Monday, 17 February 2025

All about Sauerkraut




I am a planner. I have Gabriela (working title only) planned through thirty stages. I’ve completed work on four and a half. Each stage is divided into six scenes, which contain a mini story arc and I then plan at least three things in each stage. It’s at this finer point that the surprises come in.

Like the Sauerkraut.

And so I found myself researching Sauerkraut.

I didn’t like it when I first tried it but then my half-Ukranian friend showed me how her mother prepared it: fry an onion and a firm apple in a little olive oil, add the Sauerkraut and some cumin seeds and serve with a hot Bratwurst.  Delicious.

Gabriela is the arts-loving daughter of a very practical mother and her sister Edith is just like her mother.  The three spend a morning making pickles and Sauerkraut. The two girls squabble and the family heirloom Sauerkraut crock gets broken.

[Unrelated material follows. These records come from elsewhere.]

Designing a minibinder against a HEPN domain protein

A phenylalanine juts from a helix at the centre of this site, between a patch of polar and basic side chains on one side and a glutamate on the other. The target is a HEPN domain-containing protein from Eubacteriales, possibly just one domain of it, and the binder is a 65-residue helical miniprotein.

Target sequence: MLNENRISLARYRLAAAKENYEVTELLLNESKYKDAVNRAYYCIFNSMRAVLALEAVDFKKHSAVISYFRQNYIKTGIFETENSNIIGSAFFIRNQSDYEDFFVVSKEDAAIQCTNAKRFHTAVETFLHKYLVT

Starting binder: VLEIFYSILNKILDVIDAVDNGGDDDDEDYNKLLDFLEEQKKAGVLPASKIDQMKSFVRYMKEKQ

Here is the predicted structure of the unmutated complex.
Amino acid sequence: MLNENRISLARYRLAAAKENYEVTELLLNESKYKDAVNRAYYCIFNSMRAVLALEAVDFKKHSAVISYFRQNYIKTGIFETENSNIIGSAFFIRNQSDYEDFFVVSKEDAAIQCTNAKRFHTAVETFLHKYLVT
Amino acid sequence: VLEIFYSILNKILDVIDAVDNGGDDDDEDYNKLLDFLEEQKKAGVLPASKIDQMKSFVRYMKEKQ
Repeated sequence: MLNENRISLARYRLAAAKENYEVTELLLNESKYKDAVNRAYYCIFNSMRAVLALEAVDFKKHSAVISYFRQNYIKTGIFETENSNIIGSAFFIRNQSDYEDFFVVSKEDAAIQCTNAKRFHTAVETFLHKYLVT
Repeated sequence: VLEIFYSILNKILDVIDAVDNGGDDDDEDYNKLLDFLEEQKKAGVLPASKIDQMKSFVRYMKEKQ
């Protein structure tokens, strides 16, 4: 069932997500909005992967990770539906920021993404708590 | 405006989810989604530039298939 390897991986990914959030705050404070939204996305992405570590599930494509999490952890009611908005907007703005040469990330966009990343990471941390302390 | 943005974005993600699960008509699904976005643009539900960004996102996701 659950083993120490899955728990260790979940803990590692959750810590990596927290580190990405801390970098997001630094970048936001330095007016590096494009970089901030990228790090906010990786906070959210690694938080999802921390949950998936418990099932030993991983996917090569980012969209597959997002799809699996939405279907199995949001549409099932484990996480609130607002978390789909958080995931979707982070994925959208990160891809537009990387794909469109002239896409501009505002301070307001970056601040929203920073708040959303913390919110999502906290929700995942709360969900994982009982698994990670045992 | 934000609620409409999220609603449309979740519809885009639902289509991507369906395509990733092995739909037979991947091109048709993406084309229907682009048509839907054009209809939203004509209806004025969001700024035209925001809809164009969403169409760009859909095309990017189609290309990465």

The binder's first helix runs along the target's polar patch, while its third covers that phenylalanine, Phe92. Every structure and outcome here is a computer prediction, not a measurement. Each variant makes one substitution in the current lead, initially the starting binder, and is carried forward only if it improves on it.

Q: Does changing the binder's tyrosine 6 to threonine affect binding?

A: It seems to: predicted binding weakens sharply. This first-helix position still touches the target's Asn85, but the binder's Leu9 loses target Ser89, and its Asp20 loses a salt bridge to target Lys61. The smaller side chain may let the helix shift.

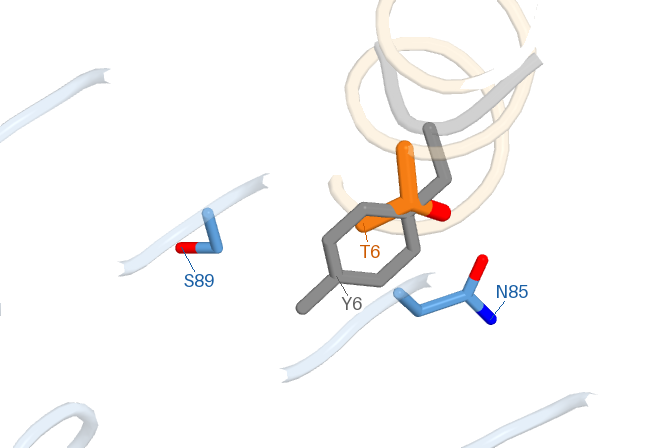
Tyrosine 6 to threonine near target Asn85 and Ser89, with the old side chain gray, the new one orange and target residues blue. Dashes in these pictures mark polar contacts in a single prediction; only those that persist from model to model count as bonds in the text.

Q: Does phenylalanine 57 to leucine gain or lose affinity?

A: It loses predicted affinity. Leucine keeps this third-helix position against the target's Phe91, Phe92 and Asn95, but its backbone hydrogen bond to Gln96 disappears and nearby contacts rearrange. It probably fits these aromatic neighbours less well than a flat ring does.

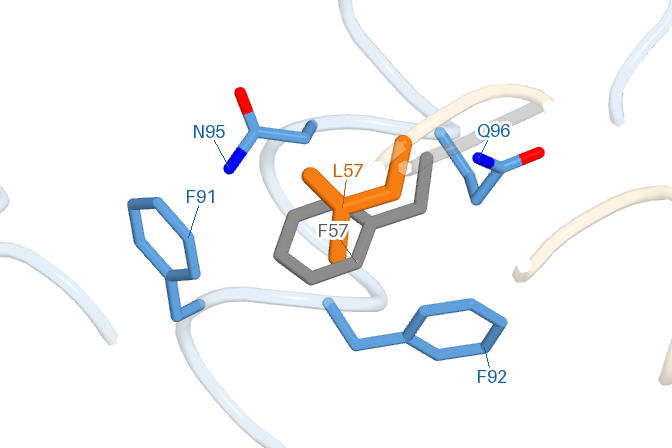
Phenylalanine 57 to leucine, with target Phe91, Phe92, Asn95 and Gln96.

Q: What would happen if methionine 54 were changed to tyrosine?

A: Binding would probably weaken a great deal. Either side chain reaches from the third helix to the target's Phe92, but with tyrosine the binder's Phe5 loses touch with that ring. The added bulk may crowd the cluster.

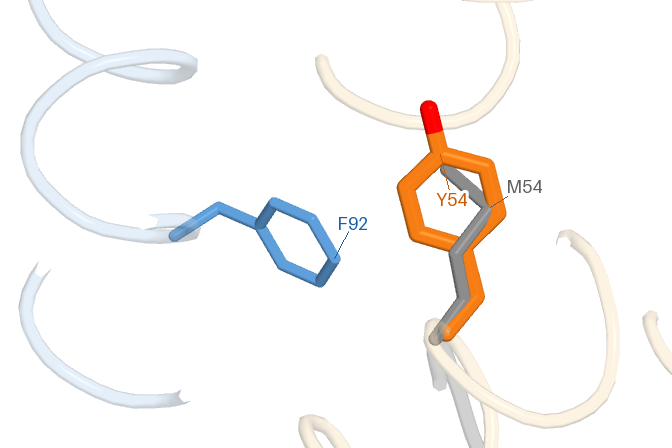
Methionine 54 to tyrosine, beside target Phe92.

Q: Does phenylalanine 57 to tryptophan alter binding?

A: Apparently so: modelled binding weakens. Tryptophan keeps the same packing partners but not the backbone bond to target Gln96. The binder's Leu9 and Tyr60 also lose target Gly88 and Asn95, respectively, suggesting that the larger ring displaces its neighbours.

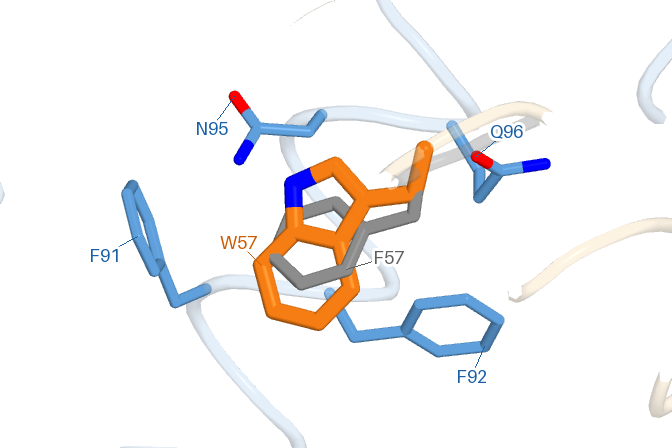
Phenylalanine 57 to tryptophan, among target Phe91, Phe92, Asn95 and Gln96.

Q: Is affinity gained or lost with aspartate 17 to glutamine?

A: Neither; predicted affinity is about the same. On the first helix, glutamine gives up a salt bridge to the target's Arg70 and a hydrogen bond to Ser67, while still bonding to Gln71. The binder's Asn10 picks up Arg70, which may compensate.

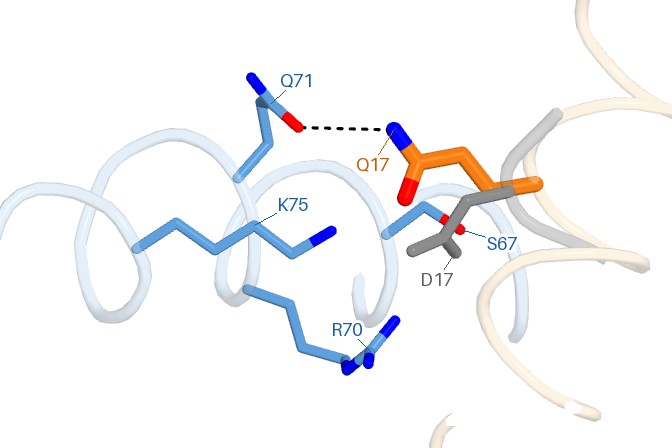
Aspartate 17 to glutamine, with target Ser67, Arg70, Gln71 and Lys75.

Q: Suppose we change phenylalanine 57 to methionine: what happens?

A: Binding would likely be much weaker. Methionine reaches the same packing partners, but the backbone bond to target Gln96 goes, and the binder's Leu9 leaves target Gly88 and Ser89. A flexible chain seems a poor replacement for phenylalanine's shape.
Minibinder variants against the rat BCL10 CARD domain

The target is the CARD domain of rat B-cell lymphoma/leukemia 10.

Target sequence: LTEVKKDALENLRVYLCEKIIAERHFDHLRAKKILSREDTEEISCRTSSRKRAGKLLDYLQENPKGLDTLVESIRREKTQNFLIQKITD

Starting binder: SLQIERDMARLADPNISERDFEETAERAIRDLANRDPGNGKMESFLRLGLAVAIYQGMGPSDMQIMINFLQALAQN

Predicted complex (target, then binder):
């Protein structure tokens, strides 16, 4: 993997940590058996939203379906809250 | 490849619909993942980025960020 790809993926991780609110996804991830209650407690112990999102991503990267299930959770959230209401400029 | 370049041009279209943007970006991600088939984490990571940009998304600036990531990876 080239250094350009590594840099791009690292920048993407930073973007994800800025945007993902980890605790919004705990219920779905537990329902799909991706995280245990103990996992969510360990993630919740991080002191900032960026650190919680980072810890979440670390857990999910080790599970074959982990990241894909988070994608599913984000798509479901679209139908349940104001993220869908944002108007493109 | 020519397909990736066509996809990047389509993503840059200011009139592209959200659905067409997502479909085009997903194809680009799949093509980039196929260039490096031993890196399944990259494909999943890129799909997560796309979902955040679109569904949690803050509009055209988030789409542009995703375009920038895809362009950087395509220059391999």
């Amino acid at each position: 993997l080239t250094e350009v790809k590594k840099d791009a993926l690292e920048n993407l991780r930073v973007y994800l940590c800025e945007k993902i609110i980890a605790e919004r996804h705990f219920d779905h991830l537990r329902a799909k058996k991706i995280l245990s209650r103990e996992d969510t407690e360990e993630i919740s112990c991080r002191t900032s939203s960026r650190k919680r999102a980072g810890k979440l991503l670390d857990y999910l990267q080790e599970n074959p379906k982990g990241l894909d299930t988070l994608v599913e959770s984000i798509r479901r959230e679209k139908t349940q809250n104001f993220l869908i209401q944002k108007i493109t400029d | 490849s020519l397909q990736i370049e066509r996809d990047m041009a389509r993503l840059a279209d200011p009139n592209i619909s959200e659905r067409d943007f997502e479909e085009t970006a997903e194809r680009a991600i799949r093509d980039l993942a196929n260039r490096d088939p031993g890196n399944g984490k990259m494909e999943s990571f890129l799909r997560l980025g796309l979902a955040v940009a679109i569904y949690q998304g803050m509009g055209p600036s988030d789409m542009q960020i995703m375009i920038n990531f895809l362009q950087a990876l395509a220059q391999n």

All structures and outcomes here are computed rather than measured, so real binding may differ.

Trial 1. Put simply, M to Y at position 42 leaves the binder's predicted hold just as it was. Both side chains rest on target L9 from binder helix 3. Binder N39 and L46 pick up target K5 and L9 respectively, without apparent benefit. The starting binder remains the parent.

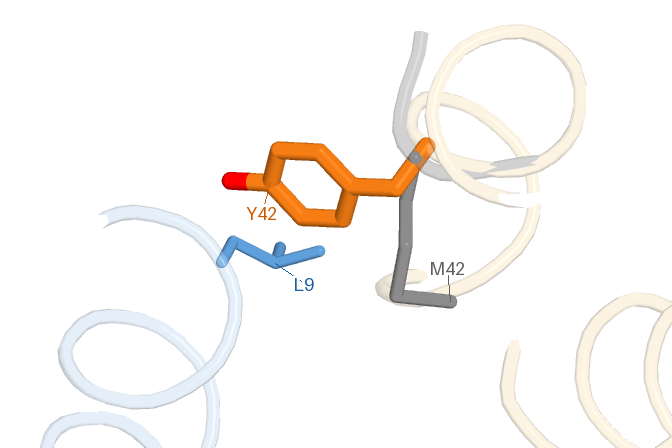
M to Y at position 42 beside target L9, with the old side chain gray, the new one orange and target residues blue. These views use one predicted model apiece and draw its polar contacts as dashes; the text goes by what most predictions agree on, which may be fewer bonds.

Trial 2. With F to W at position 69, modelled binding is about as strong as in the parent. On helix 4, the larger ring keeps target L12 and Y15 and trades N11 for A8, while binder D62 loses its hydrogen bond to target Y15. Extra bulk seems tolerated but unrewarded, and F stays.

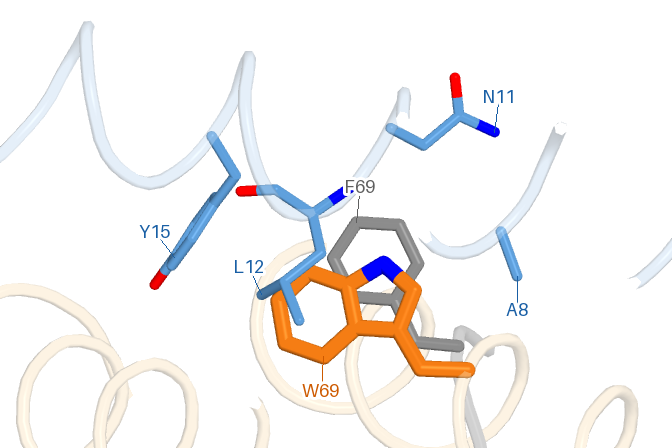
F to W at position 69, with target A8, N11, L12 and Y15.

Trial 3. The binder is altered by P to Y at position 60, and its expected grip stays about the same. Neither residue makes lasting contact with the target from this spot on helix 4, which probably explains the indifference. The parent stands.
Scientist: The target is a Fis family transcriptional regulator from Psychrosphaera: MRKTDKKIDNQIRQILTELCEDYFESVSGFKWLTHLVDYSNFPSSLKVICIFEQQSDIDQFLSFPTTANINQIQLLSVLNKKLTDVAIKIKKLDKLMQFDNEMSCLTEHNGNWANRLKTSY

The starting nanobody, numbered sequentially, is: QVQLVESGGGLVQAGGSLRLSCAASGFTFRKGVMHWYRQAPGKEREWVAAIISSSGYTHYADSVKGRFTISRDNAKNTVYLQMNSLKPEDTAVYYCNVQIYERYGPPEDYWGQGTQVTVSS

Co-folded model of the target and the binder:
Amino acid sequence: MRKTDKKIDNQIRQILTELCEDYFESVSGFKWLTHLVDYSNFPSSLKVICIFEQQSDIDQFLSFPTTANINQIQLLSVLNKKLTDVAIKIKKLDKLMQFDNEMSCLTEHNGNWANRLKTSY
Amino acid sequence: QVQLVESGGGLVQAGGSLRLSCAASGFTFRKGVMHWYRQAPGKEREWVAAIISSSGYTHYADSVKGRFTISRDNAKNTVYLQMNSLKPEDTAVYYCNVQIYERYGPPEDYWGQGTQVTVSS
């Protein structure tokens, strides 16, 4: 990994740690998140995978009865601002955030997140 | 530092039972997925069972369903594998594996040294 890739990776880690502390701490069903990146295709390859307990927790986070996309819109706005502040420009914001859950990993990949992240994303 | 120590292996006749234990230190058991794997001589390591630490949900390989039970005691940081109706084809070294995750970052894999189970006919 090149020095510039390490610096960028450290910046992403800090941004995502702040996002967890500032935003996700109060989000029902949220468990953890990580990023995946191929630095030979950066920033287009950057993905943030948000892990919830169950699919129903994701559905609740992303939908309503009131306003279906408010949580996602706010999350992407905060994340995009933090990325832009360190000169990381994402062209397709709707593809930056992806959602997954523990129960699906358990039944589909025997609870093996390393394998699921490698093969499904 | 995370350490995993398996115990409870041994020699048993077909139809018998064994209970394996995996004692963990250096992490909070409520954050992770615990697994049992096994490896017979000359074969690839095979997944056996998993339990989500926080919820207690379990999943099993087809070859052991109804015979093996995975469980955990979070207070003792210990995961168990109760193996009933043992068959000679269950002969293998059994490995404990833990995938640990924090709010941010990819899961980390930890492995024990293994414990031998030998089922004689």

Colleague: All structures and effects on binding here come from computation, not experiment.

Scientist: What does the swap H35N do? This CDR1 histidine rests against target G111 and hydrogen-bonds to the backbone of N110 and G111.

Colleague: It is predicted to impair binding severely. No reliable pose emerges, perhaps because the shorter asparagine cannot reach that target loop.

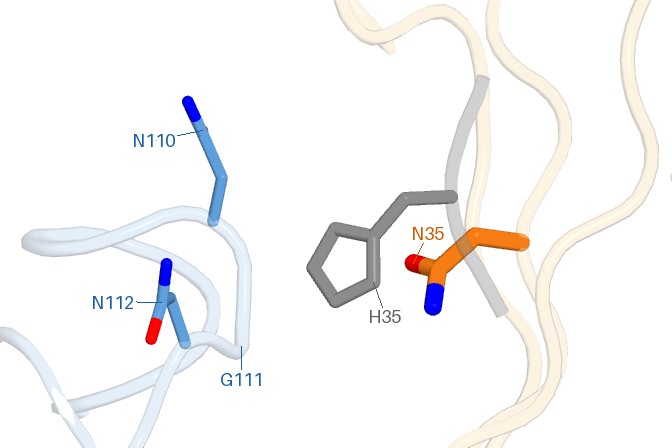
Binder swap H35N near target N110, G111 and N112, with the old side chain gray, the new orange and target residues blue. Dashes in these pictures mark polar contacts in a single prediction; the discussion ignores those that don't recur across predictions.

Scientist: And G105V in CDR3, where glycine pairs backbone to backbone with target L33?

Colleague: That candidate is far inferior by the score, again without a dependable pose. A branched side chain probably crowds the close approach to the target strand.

My research showed me that Sauerkraut it extremely easy to make. It’s really a matter of shredding the cabbage finely, massaging in salt and keeping it in an airtight container. You can add peppercorns and caraway seeds if you wish or even a little grated carrot. You need to keep an eye of the fermentation. Occasionally it will spoil. It can be frozen once it’s reached the right stage of fermentation for your taste.

Of course Gabriela and her family wouldn’t have had a freezer; the year was 1906. They may have had a nice cool cellar. I expect though they would have eaten the Sauerkraut quite quickly. And they’d have grown the cabbages themselves.

I can see the special Sauerkraut crock in my mind’s eye.  It is highly glazed blue. It wouldn’t have had a firm seal like a Kilner jar would. It would be partly sealed by using some of the outer leaves on the cabbage.